Des ventes hors de tout cadre légal
Le logiciel espion Predator, développé par Cytrox et distribué par l’alliance Intellexa, est officiellement destiné à être utilisé exclusivement par les forces de l’ordre et les services de renseignement dans la lutte contre le terrorisme et le crime organisé. Cependant, il a été détourné par certains clients, à l’instar de son concurrent Pegasus, pour surveiller des opposants politiques et des journalistes. La Grèce est actuellement au cœur d’un scandale politique impliquant l’utilisation du logiciel Predator.
L’EIC a révélé qu’en novembre 2020, une équipe de Nexa s’était rendue à Madagascar pour effectuer une démonstration des capacités de surveillance du logiciel. Cette visite soulève des interrogations, car les gendarmes français ont découvert dans le téléphone d’un cadre de Nexa un rapport de surveillance confidentiel sur un journaliste malgache critique envers le pouvoir. Cela suggère que la démonstration de Nexa avait pour objectif de montrer son utilisation politique.

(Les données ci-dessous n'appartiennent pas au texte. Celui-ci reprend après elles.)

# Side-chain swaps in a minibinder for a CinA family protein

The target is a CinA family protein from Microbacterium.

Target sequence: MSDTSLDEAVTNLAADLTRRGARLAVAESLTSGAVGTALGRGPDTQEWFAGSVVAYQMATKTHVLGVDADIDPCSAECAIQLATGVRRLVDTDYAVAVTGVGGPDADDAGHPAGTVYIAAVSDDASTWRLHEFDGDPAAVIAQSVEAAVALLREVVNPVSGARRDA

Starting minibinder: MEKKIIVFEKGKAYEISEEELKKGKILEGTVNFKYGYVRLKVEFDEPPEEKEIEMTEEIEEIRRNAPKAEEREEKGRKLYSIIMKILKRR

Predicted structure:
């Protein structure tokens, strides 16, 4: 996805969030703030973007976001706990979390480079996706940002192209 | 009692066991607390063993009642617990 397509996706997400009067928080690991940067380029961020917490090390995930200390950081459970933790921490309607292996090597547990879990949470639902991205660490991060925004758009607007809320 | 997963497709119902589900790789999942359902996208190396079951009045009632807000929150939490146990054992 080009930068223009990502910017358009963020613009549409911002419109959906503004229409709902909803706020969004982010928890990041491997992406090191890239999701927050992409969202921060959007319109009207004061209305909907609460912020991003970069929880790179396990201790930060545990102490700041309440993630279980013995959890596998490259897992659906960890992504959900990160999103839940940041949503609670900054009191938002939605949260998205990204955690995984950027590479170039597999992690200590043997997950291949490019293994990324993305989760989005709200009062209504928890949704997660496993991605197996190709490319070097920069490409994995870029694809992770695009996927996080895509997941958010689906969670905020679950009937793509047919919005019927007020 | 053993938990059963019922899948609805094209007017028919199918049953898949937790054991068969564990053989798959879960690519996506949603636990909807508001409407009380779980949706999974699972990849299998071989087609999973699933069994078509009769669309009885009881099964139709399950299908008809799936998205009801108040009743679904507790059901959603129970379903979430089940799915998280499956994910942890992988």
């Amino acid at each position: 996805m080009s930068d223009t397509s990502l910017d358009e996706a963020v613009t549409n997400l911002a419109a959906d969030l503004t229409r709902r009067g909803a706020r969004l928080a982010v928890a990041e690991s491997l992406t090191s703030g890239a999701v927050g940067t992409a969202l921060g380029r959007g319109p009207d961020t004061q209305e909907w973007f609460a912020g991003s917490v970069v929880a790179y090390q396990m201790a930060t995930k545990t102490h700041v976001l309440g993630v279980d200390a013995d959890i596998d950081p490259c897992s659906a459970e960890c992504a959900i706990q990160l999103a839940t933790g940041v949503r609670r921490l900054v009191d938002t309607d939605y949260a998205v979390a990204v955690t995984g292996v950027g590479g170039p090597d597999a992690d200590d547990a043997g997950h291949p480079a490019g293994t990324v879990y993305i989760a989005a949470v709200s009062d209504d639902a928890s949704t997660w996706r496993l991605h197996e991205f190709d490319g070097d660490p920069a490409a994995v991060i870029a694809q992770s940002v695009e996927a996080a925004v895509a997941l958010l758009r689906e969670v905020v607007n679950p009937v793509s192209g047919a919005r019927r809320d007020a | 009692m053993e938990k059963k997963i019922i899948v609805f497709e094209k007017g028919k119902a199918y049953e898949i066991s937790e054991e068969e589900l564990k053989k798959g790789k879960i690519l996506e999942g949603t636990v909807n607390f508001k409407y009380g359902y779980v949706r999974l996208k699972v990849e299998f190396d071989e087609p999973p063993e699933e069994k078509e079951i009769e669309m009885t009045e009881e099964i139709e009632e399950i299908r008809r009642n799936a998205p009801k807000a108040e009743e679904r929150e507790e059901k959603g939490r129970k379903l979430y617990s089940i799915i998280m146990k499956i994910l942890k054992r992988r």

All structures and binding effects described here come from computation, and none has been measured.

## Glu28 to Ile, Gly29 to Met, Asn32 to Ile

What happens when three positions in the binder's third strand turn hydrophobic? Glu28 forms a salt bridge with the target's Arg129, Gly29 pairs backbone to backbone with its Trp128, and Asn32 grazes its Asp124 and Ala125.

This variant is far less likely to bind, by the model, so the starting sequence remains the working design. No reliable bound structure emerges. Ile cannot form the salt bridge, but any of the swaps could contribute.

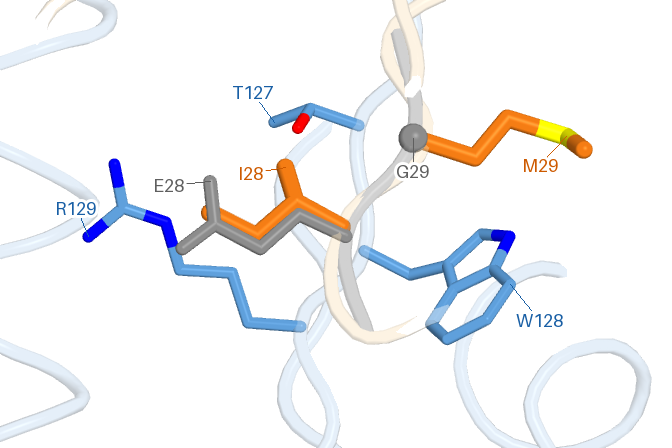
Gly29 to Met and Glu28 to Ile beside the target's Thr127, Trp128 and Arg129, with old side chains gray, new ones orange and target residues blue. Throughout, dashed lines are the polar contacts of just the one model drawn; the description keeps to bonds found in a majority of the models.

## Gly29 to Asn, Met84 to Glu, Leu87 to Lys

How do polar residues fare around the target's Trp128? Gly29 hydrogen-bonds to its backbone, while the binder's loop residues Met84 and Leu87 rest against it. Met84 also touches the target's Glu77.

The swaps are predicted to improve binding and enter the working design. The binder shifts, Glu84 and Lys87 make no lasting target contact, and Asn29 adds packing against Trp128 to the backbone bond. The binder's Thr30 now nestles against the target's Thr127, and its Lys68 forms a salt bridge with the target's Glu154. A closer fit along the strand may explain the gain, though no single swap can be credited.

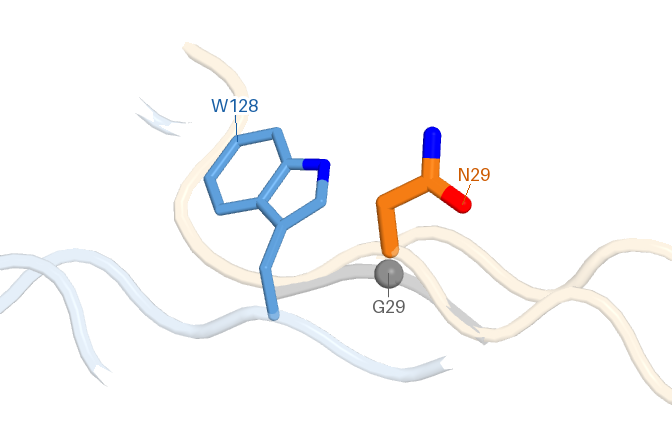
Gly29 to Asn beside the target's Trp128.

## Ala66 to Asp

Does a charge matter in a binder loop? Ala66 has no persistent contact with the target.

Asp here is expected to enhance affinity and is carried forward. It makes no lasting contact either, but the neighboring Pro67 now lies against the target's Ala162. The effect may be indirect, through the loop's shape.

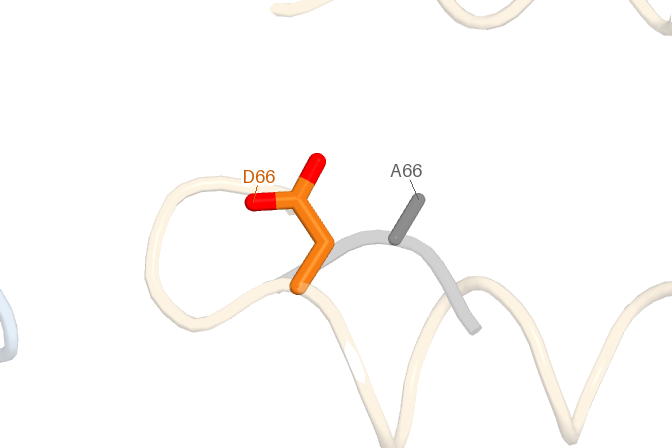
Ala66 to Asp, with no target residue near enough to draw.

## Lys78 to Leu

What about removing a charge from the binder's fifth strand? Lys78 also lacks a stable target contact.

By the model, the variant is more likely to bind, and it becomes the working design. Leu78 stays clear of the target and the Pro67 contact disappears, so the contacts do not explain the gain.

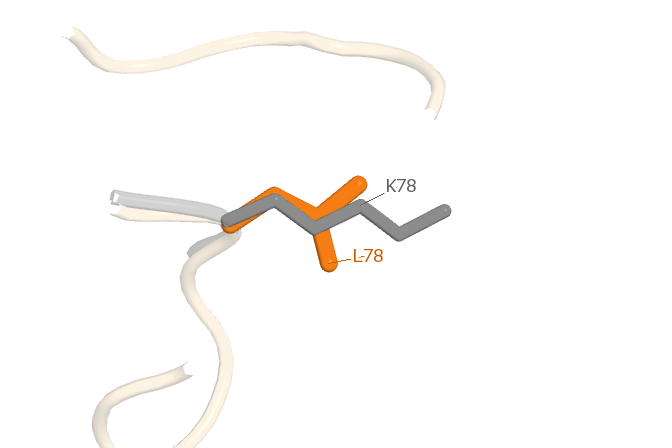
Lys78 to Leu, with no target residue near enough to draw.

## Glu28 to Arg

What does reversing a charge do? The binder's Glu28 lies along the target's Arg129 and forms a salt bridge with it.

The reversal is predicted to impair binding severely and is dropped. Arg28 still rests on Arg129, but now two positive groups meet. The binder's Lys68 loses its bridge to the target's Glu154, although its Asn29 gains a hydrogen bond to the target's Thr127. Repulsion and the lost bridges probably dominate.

Des livraisons controversées
Par ailleurs, Nexa est accusée d’avoir fourni du matériel d’interception et de surveillance à Madagascar en mai 2021, avant même que des contrats ou des licences d’exportation ne soient finalisés. Cette livraison aurait été effectuée à la demande pressante de la présidence malgache, qui craignait un coup d’État à l’époque. Selon les informations obtenues par l’EIC, le matériel a été transporté dans des valises diplomatiques depuis l’ambassade malgache à Paris jusqu’à Antananarivo, afin d’éviter tout contrôle.
Au cours de l’été 2021, les autorités malgaches ont arrêté une vingtaine de personnes, dont au moins deux ressortissants français, et affirmé avoir déjoué une tentative d’assassinat visant le président Rajoelina. Il semble que l’utilisation du logiciel Predator ait joué un rôle dans cette affaire.

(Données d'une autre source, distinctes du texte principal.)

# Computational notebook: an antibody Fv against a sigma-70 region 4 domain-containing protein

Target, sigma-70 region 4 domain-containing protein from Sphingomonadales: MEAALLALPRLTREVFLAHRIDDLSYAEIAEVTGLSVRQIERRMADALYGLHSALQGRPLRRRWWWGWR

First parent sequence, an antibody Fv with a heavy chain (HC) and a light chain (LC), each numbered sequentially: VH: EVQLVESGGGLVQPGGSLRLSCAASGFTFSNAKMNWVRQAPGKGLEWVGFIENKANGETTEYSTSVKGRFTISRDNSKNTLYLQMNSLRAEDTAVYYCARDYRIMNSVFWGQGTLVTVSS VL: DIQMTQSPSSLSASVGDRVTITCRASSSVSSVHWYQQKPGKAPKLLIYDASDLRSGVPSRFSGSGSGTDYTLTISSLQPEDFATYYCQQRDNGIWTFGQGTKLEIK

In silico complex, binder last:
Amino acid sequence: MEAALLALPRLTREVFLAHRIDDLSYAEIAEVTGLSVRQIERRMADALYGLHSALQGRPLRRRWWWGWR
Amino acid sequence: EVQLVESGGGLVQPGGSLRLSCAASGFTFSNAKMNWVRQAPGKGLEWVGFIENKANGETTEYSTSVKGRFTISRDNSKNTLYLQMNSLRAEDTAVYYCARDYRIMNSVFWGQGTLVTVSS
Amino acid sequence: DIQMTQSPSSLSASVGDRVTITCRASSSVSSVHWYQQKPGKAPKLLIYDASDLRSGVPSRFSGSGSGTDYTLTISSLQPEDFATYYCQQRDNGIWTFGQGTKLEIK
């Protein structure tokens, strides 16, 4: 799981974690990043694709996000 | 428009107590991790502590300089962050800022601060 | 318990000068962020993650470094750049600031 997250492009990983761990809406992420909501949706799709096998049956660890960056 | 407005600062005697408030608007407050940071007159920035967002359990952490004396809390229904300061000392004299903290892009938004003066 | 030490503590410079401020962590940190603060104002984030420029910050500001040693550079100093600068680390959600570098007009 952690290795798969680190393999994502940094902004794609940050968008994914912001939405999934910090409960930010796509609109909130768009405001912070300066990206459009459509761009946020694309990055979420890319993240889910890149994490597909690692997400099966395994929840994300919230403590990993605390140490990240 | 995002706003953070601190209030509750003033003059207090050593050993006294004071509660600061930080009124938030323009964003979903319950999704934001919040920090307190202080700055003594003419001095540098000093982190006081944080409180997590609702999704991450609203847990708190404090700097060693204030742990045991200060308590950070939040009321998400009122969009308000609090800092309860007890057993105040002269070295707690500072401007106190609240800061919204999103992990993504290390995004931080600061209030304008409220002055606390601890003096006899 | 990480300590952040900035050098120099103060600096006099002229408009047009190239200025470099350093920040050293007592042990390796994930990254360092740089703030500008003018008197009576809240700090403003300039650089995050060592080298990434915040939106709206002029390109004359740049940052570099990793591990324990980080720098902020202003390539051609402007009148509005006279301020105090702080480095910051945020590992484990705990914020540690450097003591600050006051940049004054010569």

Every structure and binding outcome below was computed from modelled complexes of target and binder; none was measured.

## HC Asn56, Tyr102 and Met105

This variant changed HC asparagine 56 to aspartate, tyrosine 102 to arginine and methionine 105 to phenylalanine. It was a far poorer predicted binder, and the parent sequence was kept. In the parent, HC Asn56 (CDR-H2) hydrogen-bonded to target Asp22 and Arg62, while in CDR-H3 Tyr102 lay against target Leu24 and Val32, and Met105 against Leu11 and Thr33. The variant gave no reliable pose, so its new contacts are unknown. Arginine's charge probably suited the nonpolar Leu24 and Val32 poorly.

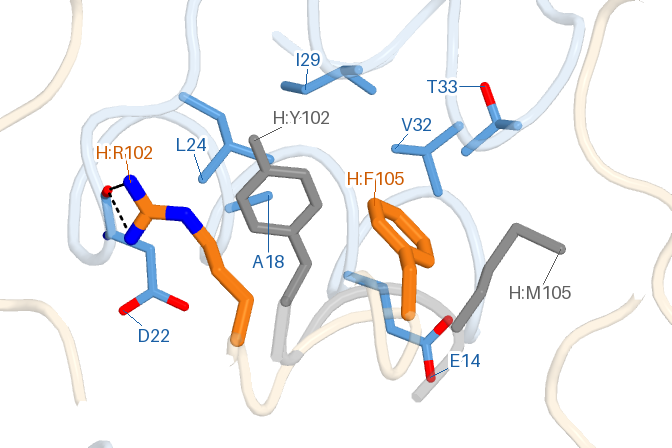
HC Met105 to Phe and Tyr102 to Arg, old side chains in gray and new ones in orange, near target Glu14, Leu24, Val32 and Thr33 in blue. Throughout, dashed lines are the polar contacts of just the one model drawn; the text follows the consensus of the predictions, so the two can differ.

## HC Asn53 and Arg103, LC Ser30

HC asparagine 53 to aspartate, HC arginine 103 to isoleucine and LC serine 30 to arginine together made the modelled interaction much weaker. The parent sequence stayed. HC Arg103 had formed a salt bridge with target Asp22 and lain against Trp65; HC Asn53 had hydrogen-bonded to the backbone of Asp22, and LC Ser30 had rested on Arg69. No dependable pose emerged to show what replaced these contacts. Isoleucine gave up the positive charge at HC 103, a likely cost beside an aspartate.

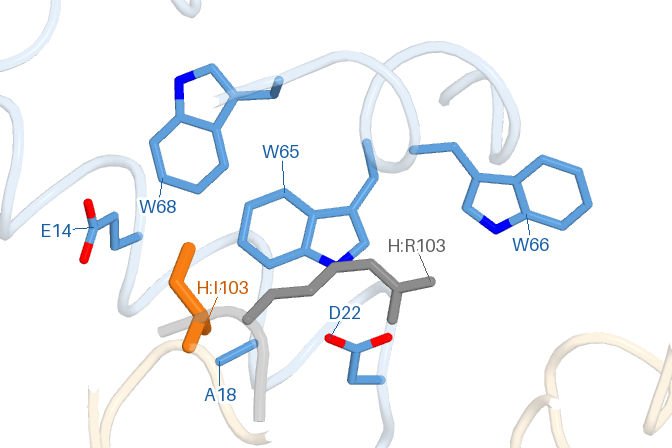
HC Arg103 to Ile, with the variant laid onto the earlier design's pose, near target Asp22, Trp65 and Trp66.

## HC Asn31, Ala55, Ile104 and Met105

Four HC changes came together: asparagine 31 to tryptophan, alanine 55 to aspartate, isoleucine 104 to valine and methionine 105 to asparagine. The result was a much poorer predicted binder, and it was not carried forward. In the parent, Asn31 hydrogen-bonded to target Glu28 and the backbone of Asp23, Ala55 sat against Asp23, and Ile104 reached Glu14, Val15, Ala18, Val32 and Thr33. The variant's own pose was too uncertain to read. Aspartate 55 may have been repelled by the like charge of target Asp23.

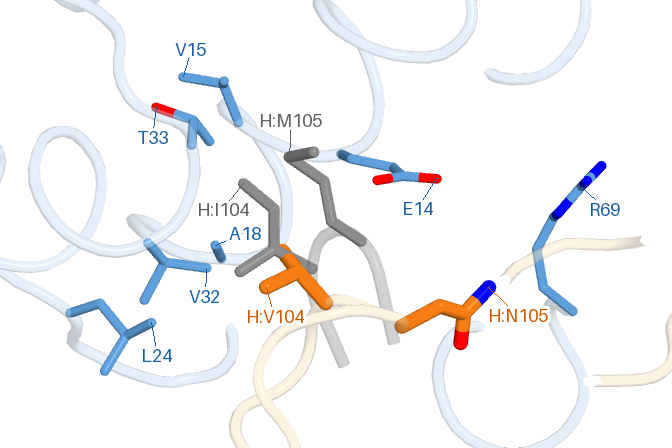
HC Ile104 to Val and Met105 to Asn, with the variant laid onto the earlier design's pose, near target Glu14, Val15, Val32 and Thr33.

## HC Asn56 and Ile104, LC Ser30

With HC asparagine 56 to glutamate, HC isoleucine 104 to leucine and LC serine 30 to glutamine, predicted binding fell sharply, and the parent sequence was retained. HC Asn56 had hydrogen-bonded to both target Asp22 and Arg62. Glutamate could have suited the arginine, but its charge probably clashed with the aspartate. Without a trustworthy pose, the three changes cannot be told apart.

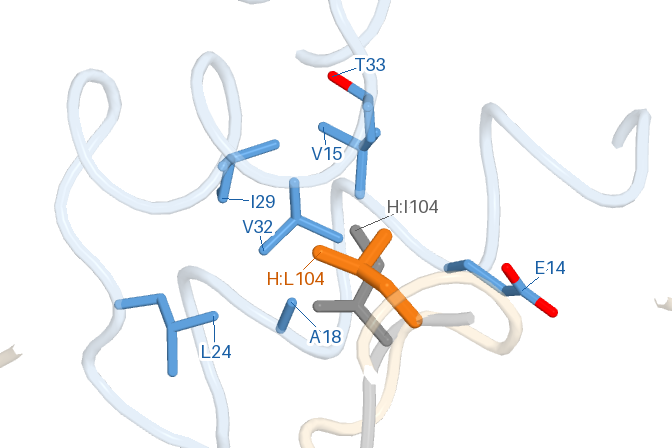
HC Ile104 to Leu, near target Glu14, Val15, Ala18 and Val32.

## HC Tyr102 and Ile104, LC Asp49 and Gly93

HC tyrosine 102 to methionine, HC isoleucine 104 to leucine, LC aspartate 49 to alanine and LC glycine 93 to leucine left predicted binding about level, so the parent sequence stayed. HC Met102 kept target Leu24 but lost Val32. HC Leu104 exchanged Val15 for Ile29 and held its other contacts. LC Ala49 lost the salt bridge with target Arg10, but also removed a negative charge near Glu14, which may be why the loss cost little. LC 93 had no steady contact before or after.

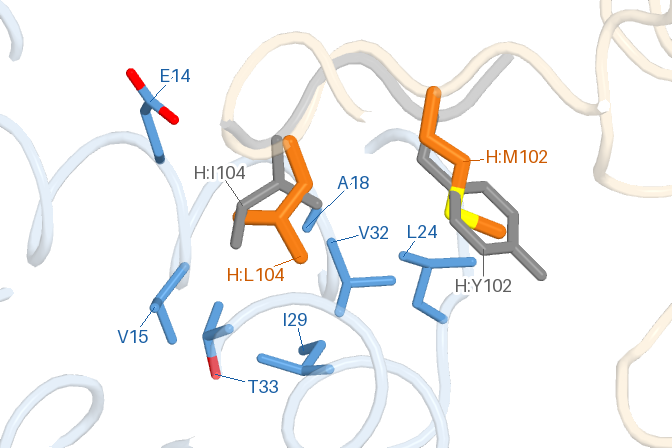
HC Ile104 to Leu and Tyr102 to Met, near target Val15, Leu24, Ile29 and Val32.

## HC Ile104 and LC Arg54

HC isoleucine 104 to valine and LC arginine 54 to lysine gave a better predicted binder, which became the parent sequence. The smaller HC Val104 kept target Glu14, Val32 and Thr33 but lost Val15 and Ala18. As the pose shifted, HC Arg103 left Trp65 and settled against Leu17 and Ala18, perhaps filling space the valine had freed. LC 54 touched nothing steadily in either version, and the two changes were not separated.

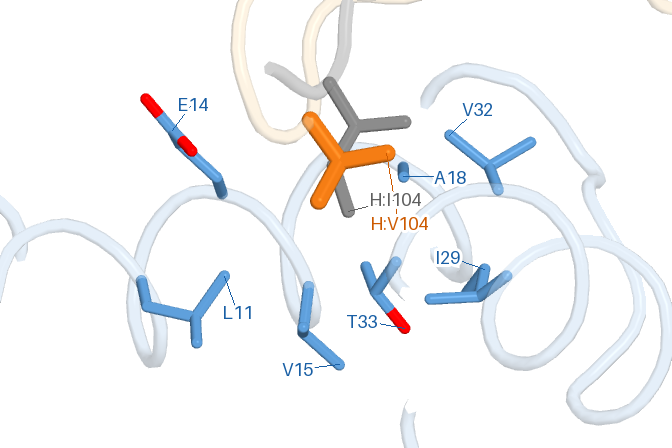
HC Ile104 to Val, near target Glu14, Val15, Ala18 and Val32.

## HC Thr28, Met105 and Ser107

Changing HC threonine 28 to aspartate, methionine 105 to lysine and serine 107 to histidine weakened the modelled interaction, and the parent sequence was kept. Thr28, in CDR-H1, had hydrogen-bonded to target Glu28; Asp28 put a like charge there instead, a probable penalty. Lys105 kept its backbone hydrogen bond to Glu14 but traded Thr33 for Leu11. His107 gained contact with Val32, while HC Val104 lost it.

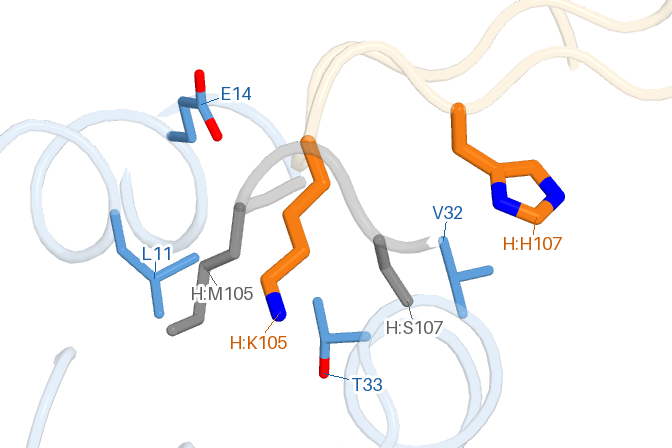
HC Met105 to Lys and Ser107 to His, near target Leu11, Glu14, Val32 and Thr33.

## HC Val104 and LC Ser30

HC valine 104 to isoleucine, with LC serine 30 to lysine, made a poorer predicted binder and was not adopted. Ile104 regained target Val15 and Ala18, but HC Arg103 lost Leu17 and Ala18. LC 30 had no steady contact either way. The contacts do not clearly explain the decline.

Le scandale de la vente du logiciel espion Predator à Madagascar soulève de graves questions quant à l’éthique des entreprises de surveillance et à l’utilisation abusive de leurs outils. Cette affaire révèle également les lacunes du système de contrôle des exportations et souligne la nécessité de renforcer les réglementations pour empêcher les ventes illégales de matériel de surveillance.

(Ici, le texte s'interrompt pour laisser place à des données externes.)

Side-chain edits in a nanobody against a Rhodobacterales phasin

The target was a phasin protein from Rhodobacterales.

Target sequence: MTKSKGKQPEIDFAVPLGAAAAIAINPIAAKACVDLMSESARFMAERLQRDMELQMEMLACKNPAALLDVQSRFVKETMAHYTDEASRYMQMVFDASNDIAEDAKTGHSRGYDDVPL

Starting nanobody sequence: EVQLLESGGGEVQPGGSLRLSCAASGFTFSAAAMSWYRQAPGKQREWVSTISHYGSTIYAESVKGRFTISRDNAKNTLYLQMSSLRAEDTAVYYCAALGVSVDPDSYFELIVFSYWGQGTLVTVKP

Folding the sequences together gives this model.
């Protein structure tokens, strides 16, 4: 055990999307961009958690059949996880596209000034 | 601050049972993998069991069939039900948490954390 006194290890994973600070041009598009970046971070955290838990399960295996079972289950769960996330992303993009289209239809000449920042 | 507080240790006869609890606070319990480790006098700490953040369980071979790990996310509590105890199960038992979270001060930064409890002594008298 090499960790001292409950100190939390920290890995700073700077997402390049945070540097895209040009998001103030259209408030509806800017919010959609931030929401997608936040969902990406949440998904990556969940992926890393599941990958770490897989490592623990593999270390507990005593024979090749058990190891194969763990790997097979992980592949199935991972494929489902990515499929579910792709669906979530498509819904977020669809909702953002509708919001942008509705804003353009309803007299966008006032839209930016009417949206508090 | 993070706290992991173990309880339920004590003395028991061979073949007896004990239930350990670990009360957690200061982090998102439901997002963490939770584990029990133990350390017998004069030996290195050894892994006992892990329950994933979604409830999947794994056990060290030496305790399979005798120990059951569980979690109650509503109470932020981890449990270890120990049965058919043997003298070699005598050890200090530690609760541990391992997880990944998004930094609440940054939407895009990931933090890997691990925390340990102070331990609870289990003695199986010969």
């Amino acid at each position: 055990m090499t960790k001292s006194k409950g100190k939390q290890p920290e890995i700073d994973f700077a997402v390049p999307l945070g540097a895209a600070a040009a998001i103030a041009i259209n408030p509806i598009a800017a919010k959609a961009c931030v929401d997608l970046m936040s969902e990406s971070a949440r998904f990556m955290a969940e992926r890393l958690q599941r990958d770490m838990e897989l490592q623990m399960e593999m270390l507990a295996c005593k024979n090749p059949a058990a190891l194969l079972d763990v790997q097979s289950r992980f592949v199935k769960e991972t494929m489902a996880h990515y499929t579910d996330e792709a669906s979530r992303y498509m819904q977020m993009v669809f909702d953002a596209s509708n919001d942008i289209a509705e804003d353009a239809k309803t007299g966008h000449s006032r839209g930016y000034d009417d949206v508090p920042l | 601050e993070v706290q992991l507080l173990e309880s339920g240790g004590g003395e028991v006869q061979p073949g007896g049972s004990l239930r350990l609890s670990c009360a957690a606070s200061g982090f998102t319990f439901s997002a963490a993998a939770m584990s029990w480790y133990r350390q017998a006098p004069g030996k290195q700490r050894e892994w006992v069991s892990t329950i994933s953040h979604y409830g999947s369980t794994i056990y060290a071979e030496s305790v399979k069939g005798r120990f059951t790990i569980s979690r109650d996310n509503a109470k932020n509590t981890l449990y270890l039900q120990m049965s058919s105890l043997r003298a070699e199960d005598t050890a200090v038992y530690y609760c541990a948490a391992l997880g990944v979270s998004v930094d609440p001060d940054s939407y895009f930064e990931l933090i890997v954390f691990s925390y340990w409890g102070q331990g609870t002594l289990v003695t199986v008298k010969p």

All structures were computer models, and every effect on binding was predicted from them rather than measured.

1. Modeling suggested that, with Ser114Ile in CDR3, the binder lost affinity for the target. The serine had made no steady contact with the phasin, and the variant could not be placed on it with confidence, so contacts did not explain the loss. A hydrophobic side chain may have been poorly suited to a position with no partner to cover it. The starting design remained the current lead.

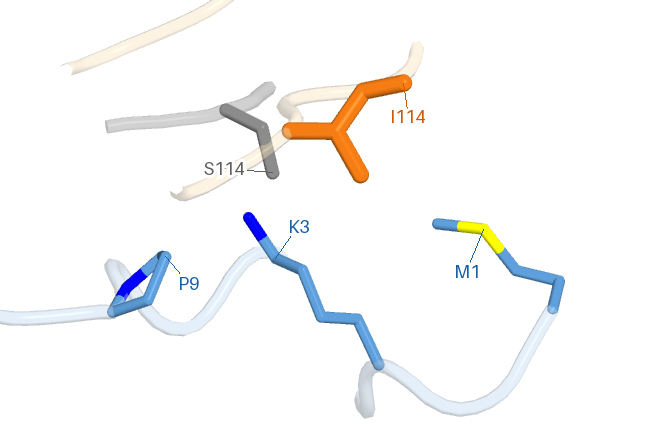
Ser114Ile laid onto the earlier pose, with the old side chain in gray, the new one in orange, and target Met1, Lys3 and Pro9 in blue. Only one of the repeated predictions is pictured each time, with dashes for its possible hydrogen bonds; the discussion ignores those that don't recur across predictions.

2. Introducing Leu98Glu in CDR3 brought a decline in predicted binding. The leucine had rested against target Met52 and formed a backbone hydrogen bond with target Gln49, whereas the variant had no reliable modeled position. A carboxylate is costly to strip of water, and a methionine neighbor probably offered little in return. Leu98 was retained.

Un intermédiaire français dans la vente de technologies de surveillance à des pays autoritaires
Les récentes révélations des « Predator Files » par Mediapart ont mis en lumière le rôle de la société française Nexa en tant qu’intermédiaire dans la vente de technologies de surveillance à des pays autoritaires. Ces technologies incluent notamment le logiciel espion Predator, développé par la société hongro-macédonienne Cytrox (rachetée par le consortium Intellexa), ainsi que d’autres systèmes de surveillance.
Des clients controversés et des méthodes douteuses
Les pays ayant fait l’acquisition du Predator comprennent la Libye, l’Egypte et le Vietnam, qui a fait un usage intensif de ce logiciel. Le Vietnam est d’ailleurs accusé d’avoir tenté d’espionner l’ambassadrice allemande aux Etats-Unis ainsi que la présidente du Parlement européen. Ces révélations soulèvent de sérieuses questions concernant les atteintes à la vie privée et les violations des droits de l’homme.
De plus, l’enquête a mis en lumière les méthodes employées par Nexa pour contourner les contrôles à l’exportation. La société a fait appel à sa composante Advanced Middle East Systems, basée aux Emirats Arabes Unis, afin de faciliter la vente de ces technologies sensibles à des régimes autoritaires.
Les enquêtes en cours en France
En France, des enquêtes sont actuellement en cours sur Nexa et sa forme précédente, Amesys, concernant des livraisons antérieures de matériel de surveillance à l’Egypte d’Abdel Fattah Al-Sissi et à la Libye de Mouammar Kadhafi. Dans le cadre de ces enquêtes, des dirigeants et anciens dirigeants ont été mis en examen pour complicité d’actes de torture en juin 2021. Cependant, certaines de ces mises en examen ont été annulées par la cour d’appel de Paris en 2022, ce qui soulève des interrogations quant à la véritable responsabilité de ces individus dans ces affaires sensibles.